*Records provided:*
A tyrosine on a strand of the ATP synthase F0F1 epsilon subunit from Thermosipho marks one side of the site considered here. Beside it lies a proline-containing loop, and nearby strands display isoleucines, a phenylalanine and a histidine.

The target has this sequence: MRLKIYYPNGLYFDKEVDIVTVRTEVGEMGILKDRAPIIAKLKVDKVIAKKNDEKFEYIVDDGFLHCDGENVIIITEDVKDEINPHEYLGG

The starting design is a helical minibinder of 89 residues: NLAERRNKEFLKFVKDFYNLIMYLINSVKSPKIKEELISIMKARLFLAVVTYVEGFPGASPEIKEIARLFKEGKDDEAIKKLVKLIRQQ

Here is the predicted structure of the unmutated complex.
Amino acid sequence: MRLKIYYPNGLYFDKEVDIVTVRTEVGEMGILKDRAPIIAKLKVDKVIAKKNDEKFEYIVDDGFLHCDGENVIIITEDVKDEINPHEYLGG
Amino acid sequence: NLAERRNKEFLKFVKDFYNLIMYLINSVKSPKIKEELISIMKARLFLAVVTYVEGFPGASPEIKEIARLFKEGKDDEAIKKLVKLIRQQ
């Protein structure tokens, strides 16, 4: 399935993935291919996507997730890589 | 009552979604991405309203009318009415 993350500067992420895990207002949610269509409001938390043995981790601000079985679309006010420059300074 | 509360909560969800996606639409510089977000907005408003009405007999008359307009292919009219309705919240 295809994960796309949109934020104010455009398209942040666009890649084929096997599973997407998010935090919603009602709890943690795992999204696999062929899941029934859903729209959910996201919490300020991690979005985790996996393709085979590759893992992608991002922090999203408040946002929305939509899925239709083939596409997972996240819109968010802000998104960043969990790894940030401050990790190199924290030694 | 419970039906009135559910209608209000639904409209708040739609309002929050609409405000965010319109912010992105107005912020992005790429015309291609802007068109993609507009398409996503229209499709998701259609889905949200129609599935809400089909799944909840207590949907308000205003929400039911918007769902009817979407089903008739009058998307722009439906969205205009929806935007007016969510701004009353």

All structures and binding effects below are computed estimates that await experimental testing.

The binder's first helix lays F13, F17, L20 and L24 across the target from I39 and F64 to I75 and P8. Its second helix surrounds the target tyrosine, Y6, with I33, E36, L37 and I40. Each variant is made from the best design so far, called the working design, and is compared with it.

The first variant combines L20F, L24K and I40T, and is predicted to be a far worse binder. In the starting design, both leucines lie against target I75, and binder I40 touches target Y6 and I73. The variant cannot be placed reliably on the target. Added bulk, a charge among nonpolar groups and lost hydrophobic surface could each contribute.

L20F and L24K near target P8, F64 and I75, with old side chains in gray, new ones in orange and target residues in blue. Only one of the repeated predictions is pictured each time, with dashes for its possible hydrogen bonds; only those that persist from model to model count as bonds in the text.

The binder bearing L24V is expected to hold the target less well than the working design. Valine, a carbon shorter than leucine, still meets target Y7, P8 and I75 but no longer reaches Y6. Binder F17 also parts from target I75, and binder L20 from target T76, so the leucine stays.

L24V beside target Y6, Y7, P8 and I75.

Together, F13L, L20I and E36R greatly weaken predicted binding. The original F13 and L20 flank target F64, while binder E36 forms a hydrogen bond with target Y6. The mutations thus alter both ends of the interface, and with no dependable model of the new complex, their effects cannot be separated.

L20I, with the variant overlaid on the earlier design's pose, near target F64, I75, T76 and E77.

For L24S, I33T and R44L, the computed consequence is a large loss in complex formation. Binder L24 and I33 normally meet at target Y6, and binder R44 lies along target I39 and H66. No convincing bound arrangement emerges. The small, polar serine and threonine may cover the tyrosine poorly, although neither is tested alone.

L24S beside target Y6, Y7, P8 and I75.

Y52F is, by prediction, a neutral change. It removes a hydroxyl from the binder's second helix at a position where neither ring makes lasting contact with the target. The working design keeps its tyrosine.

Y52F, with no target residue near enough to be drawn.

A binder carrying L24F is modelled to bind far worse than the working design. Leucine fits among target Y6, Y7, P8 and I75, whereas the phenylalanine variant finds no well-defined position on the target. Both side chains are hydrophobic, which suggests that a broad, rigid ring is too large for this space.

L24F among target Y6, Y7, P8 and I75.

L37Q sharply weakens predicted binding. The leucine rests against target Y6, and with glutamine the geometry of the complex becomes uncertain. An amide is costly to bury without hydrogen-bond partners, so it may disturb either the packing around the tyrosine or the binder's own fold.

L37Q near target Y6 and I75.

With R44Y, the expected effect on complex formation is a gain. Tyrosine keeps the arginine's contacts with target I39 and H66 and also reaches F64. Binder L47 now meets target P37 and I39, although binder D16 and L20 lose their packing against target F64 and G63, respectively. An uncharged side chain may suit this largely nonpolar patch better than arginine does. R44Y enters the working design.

*Exercise prompt:*
For the word "Amino", count the lines of the records above that hold it and state only that count.

*Answer below:*
2